The goal of Localization in this context is to equip our self driving car with the skill of localizing itself, or identifying where it is with a 10cm error tolerance as compared to traditional GPS sattelite technology which has anywhere up to 10m error range. This will obviously cause our self driving car to crash and is not acceptable.

Google's self driving technology implements this by recording images of the road surface, and performs various other computations to equip it's self driving cars with this skill, enabling them to remain in lane even if there are no lane markings.

Initally, our robot (or self driving car), assigns a uniform probability to being in every location in it's world. This model's the robot's initial state where it has no idea where it is. It simply assumes that it could be anywhere and doesn't apply a higher probability for being in one place over the other. This can be referred to as the state of maximum confusion.
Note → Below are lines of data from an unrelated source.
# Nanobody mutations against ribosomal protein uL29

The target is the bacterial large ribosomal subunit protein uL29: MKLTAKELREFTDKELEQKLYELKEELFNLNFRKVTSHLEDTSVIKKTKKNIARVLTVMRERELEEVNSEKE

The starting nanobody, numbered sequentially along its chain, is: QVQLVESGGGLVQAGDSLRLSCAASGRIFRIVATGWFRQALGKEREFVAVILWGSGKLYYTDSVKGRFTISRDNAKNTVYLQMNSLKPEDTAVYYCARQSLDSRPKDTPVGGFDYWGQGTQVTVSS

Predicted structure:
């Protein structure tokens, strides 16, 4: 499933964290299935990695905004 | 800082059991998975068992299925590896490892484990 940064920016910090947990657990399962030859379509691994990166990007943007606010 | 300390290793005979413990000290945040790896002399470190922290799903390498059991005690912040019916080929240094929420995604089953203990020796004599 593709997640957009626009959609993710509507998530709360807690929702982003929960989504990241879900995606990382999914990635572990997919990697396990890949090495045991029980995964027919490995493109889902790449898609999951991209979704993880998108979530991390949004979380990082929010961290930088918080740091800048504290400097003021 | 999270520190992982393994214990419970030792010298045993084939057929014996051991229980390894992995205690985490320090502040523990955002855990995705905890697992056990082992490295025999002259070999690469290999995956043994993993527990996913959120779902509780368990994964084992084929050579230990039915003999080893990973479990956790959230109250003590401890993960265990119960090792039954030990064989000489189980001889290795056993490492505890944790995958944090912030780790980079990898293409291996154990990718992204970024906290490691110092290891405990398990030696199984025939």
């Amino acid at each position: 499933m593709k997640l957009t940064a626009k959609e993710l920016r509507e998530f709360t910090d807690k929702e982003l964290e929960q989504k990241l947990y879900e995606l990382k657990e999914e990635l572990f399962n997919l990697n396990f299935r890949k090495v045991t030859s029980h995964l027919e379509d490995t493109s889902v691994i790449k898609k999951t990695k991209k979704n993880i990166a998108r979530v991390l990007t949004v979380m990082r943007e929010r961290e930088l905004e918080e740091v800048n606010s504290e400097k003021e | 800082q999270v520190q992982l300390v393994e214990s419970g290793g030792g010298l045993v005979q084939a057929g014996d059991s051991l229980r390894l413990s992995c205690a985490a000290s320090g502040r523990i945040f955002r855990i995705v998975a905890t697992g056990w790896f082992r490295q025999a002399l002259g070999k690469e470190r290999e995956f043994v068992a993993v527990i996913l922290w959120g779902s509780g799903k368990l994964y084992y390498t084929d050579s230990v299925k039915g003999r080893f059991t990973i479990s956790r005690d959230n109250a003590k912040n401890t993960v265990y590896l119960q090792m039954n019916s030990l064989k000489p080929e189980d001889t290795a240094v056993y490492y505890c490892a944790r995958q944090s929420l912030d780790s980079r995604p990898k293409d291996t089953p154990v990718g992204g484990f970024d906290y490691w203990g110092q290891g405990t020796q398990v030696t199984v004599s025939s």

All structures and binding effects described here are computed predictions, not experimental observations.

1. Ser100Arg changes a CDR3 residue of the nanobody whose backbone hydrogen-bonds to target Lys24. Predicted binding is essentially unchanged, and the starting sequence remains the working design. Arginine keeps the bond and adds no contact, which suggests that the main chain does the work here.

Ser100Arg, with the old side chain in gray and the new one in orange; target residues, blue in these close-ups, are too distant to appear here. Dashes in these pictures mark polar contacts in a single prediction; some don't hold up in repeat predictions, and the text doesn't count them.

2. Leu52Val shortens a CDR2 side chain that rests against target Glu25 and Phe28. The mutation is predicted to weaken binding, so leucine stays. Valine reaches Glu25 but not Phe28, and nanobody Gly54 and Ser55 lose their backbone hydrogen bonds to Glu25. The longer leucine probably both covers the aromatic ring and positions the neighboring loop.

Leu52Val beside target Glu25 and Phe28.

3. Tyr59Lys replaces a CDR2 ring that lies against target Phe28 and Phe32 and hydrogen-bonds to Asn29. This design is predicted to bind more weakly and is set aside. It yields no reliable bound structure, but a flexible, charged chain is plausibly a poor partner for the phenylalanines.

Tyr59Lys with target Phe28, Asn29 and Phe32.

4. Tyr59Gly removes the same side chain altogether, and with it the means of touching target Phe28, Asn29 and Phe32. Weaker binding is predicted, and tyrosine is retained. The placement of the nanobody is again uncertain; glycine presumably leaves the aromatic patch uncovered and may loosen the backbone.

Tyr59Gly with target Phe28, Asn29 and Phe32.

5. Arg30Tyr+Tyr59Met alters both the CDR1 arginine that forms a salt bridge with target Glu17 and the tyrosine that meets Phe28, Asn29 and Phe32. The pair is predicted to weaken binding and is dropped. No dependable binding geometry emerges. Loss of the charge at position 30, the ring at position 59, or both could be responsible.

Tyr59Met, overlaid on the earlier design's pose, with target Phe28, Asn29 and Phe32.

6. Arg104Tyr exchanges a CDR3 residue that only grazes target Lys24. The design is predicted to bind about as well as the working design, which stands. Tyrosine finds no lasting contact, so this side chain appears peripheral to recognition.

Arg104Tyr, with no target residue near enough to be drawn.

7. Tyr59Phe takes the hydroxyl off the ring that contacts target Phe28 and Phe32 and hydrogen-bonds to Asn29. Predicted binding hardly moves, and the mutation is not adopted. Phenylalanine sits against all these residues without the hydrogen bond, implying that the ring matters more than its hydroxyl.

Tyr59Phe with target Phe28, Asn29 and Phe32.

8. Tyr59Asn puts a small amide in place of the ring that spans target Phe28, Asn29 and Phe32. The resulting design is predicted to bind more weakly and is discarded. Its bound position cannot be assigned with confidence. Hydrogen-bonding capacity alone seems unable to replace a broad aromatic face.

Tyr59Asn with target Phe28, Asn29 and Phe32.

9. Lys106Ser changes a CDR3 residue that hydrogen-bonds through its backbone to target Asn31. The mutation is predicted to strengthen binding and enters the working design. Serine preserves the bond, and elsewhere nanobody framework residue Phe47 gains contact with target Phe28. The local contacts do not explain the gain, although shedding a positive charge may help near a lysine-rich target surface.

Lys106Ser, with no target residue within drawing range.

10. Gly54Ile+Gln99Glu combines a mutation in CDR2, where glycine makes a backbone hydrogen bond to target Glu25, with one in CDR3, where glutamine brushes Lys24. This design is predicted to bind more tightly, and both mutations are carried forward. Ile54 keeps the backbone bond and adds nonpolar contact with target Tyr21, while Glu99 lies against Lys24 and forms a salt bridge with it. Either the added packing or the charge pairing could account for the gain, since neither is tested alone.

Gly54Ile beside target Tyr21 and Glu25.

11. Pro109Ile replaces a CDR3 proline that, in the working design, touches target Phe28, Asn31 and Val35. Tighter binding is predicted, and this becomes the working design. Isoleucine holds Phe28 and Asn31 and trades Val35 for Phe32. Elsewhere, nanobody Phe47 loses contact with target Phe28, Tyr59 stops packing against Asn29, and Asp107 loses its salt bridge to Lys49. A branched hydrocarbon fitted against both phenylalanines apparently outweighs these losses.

Next step is for the robot to identify distinctive features in it's environment (using cameras, sensors, radar, lasar etc.). This provides it with new information to modify it's information (posterior belief - belief that occurs after new sensory information - or after a measurement has been taken.) about where it is, enabling it to modify the assignment of its probability ratings to different locations in the world - increasing it in certain, while decreasing it in other locations. This is referred to as posterior probability - probability ratings occuring after new information is received (MEASUREMENT).

Our robot now has a new function (curve on the xy-axis), representing it's new current belief of it's location.

Next step might be that our robot moves a short distance to one direction, and in the process, updates its belief function of where it is, a process that can be referred to as convolution.

At this point, the robot senses (measures) it's location again, and updates it's belief by multiplying it's current belief with the previous belief. Some locations might get a higher probability, others might reduce based on new information or images/ distinctive features it "sees" in it's environment that either confirm or debunk its previous belief of where it was. This is the basic cycle of localization - Sense/ take measurements - where information is increased, then move - a process which reduces information (information entropy), and then again sense - all the time updating it's belief by multiplying with the previous beliefs, then move again, repeating the convolution process (or adding it's...)

Probability of each location point, Xi after taking a measurement Z = posterior distribution of place Xi given measurement Z = P(Xi|Z).